Brazil Allows Anti-LGBTQ Conversion Therapy for First Time in 18 Years

· Updated on May 28, 2018

Brazil’s LGBTQ rights movement experienced a sharp setback this week when a federal judge overturned the country’s ban on anti-gay conversion therapy.

On Tuesday, Judge Waldemar Cláudio de Carvalho ruled in favor of a psychologist whose practice was terminated in 2016 for offering the discredited “gay cure” therapy. Rozangela Justino, an outspoken evangelical Christian has claimed that she feels “directed by God to help people who are homosexual.”

The decision was immediately met with numerous threats of legal challenges. Brazil’s National Lesbian, Gay, Bisexual, and Transgender Alliance and the Federal Council of Psychology claimed they would seek to overturn the ruling in court.

The Council further condemned the court’s decision to overturn the ban, which has been on the books since 1999. The group claimed that the ruling “opens the dangerous possibility of the use of sexual reversion therapies.” Rogério Giannini, president of the Council, told reporters, “There is no way to cure what is not a disease.”

Conversion therapy has been denounced by a number of leading international psychological groups, as Human Rights Watch notes in a press release.

The World Psychiatric Association (WPA), which represents psychiatric groups from 118 countries, has called any attempt to “change” the sexual orientation of queer people “wholly unethical.” The Pan-American Health Organization, a program of the United Nations, further claimed that the practice lacks “medical justification” and poses “a serious threat to the health and wellbeing of affected people.”

Twelve agencies from the World Health Organization called for a formal ban on conversion therapy in 2015, which has often been likened to “torture.”

Brazil’s break with the current medical understanding of LGBTQ identities follows a right-wing turn in the South American country, which has witnessed a retreat into reactionary conservatism over the past year.

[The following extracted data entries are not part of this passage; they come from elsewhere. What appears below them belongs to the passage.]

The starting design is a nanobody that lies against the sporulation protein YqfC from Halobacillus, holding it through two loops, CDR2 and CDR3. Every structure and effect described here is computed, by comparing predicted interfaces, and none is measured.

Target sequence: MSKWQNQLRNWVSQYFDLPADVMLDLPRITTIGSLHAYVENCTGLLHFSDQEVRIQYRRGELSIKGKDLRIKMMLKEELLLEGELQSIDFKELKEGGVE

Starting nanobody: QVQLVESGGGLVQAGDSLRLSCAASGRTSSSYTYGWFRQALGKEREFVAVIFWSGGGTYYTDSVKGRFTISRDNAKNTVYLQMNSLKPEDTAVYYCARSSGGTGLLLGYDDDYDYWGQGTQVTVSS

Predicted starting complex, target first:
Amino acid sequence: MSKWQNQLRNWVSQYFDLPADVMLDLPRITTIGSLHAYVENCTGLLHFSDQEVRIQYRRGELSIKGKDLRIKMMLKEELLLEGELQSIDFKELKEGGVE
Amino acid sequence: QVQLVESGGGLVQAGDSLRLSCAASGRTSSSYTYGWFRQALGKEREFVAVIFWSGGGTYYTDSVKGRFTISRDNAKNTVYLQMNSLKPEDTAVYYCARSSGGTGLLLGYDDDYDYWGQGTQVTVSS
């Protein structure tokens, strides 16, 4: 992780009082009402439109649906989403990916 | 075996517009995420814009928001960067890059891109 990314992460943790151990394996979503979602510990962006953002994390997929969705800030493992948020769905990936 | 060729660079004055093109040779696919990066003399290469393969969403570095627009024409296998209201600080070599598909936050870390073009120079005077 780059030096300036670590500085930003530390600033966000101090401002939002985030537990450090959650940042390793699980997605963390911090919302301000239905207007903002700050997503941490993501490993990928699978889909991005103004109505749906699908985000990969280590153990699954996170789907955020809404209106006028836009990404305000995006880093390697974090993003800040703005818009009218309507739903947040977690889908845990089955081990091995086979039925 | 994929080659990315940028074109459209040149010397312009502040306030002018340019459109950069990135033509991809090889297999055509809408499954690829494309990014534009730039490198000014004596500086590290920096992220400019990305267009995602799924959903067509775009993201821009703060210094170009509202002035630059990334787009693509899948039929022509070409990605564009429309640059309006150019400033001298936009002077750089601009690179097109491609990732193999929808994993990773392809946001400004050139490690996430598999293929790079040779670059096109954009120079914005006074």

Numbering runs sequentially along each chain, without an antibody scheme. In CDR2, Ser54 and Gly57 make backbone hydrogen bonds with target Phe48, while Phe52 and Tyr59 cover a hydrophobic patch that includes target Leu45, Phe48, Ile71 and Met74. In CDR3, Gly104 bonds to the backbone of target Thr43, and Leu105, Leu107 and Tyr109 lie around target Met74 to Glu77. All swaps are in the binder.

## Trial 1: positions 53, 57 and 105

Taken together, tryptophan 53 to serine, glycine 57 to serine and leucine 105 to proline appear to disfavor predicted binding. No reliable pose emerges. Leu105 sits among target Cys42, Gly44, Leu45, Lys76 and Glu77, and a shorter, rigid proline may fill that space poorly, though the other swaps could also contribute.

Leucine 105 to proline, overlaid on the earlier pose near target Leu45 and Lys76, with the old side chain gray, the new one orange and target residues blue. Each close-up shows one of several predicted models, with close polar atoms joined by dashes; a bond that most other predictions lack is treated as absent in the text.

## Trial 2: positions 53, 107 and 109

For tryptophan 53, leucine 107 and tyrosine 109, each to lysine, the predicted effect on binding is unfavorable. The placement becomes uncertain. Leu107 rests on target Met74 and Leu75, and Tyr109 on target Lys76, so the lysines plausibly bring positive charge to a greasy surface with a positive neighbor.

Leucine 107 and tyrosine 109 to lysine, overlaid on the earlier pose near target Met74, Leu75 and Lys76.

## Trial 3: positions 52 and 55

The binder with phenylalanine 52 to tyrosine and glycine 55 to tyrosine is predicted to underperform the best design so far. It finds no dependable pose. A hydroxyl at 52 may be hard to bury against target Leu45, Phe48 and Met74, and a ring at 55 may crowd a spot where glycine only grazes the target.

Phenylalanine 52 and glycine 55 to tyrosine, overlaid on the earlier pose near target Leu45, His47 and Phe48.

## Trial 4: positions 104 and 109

Rio Mayor Marcelo Crivella, elected earlier this year, believes that homosexuality represents a “terrible evil.”

As of May, 117 LGBTQ people had been murdered in Brazil, one of the most dangerous countries to be openly queer or transgender. Local advocacy groups estimate that a member of the LGBTQ community is killed once every 25 hours in Brazil.

Public figures in South America’s most populous country, which numbers more than 200 million residents, decried the decision on social media.

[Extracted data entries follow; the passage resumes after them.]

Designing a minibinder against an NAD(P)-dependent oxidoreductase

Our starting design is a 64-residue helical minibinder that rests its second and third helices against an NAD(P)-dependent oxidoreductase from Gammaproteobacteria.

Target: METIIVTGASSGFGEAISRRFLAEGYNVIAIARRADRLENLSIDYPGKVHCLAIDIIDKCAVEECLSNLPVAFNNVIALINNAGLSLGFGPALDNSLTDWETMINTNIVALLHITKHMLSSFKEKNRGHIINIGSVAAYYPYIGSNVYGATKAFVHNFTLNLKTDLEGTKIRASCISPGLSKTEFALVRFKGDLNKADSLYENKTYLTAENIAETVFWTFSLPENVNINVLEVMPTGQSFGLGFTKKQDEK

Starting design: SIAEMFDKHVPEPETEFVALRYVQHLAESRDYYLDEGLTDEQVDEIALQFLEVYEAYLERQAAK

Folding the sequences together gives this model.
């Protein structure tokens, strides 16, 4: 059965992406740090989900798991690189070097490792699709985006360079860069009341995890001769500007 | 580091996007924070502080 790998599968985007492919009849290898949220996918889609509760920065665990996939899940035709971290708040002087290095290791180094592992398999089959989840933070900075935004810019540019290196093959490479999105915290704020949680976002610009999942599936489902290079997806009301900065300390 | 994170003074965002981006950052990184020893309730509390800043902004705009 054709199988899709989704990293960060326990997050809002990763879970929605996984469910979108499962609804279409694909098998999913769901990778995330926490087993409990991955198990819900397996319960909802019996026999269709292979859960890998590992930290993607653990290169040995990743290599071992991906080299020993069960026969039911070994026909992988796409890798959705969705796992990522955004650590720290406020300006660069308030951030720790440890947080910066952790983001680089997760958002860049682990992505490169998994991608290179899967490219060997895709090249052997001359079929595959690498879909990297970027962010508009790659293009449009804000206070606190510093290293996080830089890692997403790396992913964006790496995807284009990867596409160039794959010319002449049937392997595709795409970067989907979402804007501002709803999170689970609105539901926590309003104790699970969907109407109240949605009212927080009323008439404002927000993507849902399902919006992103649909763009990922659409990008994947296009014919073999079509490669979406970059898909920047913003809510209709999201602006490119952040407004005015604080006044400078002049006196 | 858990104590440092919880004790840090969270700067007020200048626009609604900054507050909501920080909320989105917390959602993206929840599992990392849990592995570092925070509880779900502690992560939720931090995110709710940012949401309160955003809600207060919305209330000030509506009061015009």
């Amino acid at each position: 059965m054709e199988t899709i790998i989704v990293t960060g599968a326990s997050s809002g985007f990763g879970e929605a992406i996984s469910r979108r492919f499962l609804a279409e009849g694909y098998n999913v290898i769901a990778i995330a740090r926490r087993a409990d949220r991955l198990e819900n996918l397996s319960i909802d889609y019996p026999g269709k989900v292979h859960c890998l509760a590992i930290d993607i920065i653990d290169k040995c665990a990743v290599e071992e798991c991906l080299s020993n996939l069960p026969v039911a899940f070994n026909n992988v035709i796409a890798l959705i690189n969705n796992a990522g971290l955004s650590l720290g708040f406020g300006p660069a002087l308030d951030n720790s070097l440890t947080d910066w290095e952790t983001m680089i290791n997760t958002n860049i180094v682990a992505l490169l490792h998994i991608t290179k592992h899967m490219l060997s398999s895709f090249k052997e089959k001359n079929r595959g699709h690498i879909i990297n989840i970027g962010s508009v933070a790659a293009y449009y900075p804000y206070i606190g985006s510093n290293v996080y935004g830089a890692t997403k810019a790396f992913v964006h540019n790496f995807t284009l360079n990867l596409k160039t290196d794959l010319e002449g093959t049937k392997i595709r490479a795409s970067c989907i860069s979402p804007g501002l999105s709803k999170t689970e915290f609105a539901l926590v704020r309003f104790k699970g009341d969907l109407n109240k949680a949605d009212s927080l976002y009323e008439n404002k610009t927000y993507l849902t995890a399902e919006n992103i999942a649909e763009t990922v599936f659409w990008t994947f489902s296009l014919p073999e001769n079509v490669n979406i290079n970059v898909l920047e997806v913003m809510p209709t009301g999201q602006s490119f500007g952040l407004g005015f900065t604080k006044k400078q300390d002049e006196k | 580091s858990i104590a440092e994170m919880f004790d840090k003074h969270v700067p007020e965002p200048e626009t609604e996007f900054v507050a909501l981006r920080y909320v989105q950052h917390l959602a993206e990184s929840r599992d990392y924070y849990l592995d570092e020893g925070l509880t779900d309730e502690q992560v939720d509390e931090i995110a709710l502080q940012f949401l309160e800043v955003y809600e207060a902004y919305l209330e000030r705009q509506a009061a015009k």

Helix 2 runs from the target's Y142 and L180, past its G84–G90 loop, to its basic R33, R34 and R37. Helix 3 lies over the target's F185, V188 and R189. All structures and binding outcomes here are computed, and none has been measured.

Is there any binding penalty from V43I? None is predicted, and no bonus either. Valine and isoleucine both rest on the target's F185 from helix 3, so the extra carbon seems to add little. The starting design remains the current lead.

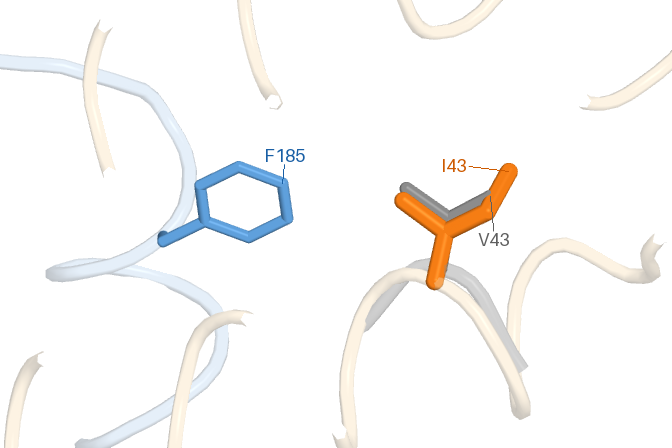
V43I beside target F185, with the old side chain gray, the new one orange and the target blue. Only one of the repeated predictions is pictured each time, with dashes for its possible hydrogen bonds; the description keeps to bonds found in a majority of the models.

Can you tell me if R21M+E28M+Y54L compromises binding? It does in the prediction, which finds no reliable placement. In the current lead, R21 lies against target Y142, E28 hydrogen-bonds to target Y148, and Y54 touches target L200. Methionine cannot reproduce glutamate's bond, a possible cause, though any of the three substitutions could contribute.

“The sick ones are those who believe in this grand absurdity,” said Ivete Sangalo, one of Brazil’s most popular singers, in an Instagram post. Anitta, a fellow pop star, added that the fight over conversion therapy is a waste of time in a nation that has bigger issues to address.

“That’s what happens in my country,” the singer said in an Instagram video that has been viewed more than one million times. “People dying, hungry, the government killing the country with corruption, no education, no hospitals, no opportunities and the authorities are wasting their time to announce that homosexuality is a sickness.”

LGBTQ people in Brazil have been protesting the decision under the #curagay hashtag, which translates to “gay cure” in Portuguese.